▸ **What to do**
Below are some records. Write out exactly their lines from the one with "Asp27 to Lys, overlaid" through the one with "Ala41 to Ser, beside target Gln77.", and leave the pictures behind.

Records from a dataset:
*** Block opens ***

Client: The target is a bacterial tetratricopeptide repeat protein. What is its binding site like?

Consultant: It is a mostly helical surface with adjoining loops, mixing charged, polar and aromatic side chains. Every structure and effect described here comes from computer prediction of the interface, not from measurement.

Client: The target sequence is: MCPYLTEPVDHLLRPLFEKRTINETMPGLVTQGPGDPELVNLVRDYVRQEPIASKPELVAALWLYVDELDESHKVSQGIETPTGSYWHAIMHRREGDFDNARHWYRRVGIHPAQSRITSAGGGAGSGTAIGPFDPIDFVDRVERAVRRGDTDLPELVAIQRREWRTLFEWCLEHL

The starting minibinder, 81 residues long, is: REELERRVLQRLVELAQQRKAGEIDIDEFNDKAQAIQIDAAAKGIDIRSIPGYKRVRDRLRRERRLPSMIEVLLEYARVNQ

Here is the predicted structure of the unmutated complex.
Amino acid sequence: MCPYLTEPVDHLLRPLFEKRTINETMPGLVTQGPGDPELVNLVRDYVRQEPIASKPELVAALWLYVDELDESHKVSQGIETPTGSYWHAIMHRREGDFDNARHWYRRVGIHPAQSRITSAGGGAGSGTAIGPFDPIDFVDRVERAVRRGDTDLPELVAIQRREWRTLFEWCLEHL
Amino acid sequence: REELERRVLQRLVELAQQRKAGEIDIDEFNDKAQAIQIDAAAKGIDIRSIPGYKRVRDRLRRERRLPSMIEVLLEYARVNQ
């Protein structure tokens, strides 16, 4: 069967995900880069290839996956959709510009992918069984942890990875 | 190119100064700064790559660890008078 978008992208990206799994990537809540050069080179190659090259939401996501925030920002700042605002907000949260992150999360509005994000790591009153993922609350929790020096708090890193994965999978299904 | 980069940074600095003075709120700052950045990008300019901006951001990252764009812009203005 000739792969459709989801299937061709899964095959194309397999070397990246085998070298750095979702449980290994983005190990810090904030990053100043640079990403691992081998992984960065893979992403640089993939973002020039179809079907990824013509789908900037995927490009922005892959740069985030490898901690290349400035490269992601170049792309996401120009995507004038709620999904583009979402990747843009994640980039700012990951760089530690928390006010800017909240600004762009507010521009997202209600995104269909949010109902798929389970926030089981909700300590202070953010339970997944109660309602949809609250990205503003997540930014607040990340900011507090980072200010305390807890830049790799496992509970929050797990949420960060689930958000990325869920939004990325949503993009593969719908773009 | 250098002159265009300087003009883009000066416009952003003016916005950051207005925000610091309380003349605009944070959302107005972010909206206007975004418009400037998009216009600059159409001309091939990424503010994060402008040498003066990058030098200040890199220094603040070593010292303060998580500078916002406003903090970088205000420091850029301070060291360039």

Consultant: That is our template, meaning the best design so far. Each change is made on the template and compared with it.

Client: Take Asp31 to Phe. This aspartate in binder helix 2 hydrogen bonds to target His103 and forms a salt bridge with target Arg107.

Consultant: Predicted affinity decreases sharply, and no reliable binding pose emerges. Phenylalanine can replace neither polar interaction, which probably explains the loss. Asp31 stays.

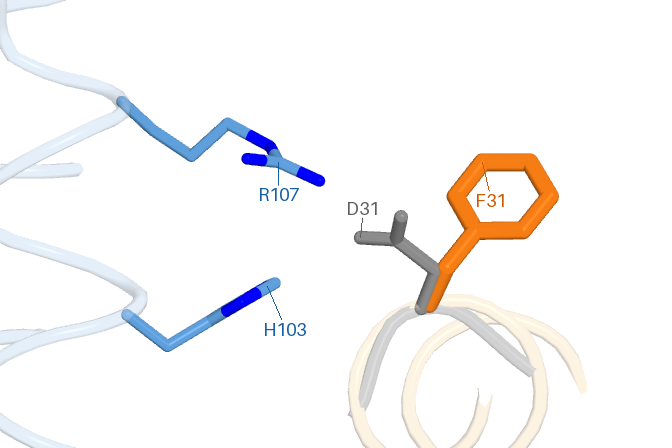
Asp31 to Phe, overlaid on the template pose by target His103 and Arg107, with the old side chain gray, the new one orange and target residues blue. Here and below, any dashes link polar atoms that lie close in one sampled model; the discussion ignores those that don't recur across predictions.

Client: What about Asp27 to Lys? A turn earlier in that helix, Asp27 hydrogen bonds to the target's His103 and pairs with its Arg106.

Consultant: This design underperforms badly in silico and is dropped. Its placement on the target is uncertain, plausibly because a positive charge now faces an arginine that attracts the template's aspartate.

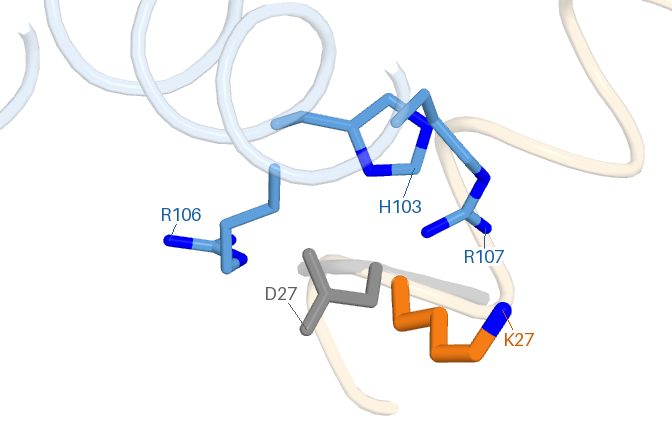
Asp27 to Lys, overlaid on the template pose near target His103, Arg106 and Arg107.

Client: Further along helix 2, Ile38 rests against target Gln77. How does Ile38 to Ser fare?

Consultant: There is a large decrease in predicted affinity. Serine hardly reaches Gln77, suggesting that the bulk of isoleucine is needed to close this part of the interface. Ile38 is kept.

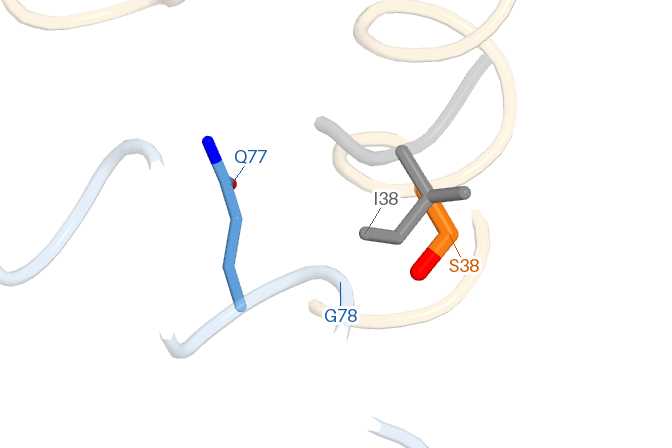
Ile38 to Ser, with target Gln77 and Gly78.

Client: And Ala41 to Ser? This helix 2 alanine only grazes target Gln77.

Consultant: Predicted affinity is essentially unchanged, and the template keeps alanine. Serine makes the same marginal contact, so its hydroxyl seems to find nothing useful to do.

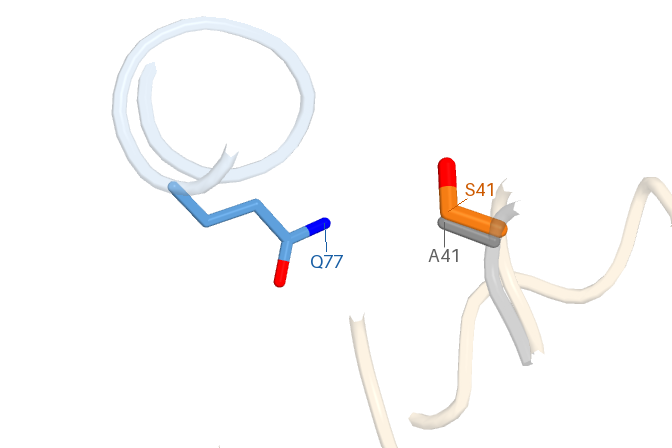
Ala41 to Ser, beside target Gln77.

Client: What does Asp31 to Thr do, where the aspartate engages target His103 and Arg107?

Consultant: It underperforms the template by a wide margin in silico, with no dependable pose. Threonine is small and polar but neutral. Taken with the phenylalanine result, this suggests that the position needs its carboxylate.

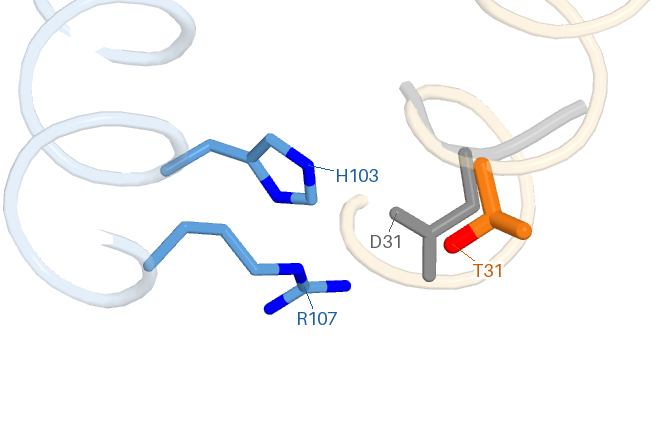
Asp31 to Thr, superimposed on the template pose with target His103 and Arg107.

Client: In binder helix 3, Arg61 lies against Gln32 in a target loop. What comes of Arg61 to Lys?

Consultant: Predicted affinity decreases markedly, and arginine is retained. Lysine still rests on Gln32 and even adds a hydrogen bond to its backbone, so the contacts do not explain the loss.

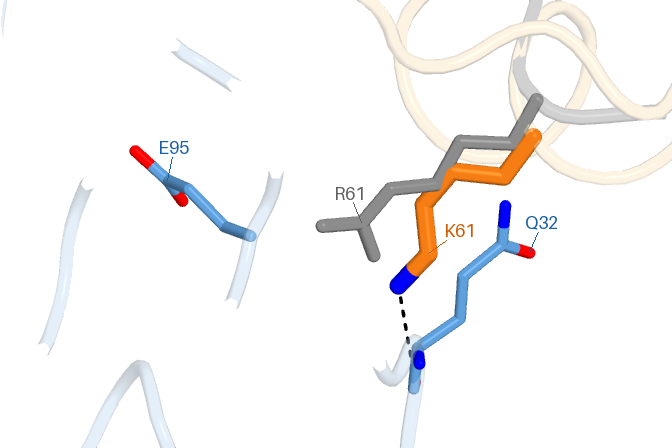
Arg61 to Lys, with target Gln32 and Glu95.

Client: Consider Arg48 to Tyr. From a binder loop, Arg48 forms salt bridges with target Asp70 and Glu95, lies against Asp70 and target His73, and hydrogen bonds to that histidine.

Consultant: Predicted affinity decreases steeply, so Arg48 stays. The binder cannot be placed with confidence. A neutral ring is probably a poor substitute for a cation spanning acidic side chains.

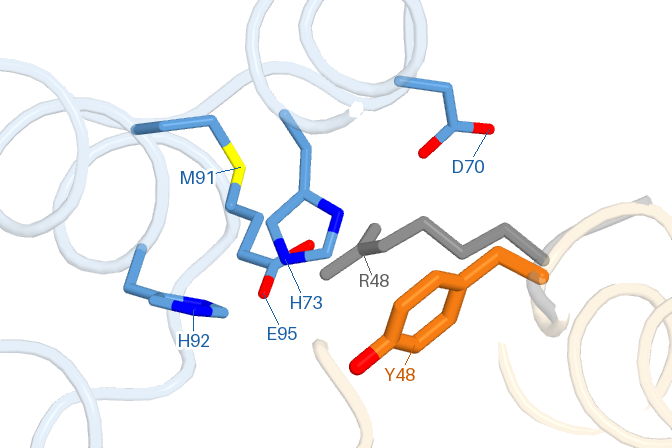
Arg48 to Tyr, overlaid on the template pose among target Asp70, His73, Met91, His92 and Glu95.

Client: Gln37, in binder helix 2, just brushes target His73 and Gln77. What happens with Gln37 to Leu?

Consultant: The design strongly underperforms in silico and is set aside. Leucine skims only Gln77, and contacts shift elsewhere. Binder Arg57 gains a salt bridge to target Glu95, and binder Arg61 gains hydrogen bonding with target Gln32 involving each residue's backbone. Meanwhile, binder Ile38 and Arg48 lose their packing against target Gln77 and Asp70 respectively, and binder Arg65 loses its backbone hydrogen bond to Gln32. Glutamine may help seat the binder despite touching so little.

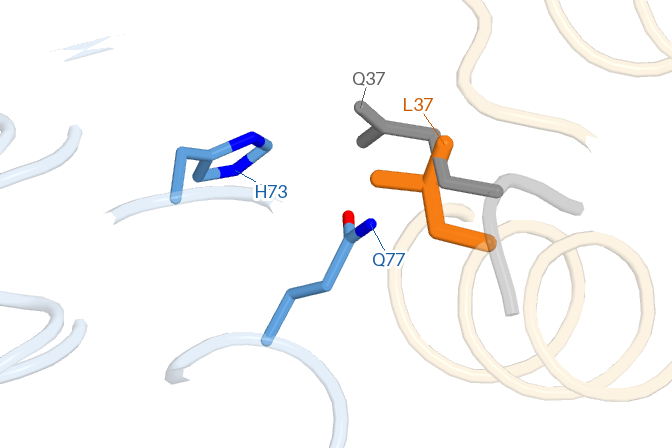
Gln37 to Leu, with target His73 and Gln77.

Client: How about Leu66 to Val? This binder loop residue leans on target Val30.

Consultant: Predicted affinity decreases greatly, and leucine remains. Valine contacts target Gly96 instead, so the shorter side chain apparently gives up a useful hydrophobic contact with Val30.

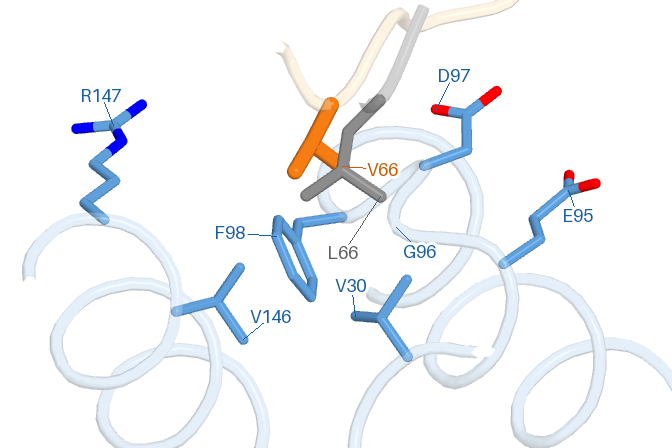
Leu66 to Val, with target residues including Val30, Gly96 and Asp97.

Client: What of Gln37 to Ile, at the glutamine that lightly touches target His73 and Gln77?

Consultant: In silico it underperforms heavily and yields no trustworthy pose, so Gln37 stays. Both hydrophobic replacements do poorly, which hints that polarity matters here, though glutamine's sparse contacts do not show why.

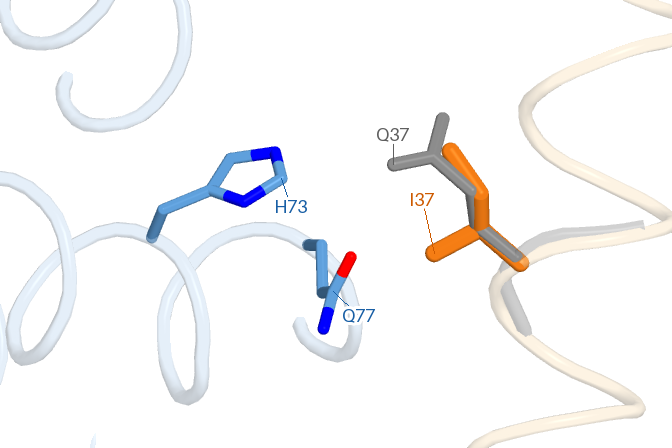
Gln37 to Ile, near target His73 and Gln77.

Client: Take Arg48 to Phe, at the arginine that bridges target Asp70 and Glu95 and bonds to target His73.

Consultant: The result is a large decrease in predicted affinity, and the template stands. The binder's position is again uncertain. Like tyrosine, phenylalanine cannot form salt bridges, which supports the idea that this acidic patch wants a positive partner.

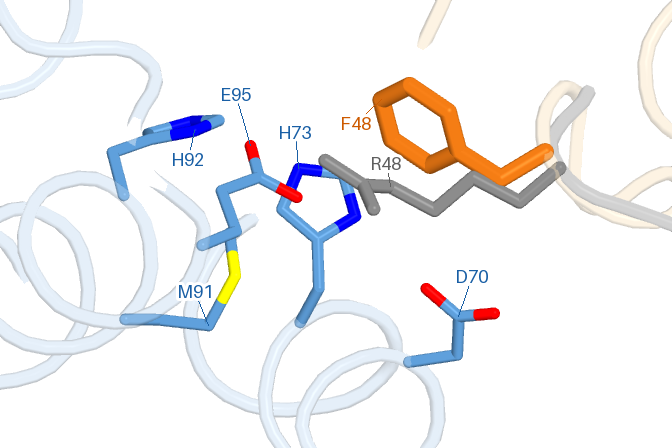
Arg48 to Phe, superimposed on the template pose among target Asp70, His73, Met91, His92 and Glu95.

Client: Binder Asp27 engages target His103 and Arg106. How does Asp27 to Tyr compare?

*** Block closes ***

▸ **Written solution**
Asp27 to Lys, overlaid on the template pose near target His103, Arg106 and Arg107.

Client: Further along helix 2, Ile38 rests against target Gln77. How does Ile38 to Ser fare?

Consultant: There is a large decrease in predicted affinity. Serine hardly reaches Gln77, suggesting that the bulk of isoleucine is needed to close this part of the interface. Ile38 is kept.

Ile38 to Ser, with target Gln77 and Gly78.

Client: And Ala41 to Ser? This helix 2 alanine only grazes target Gln77.

Consultant: Predicted affinity is essentially unchanged, and the template keeps alanine. Serine makes the same marginal contact, so its hydroxyl seems to find nothing useful to do.

Ala41 to Ser, beside target Gln77.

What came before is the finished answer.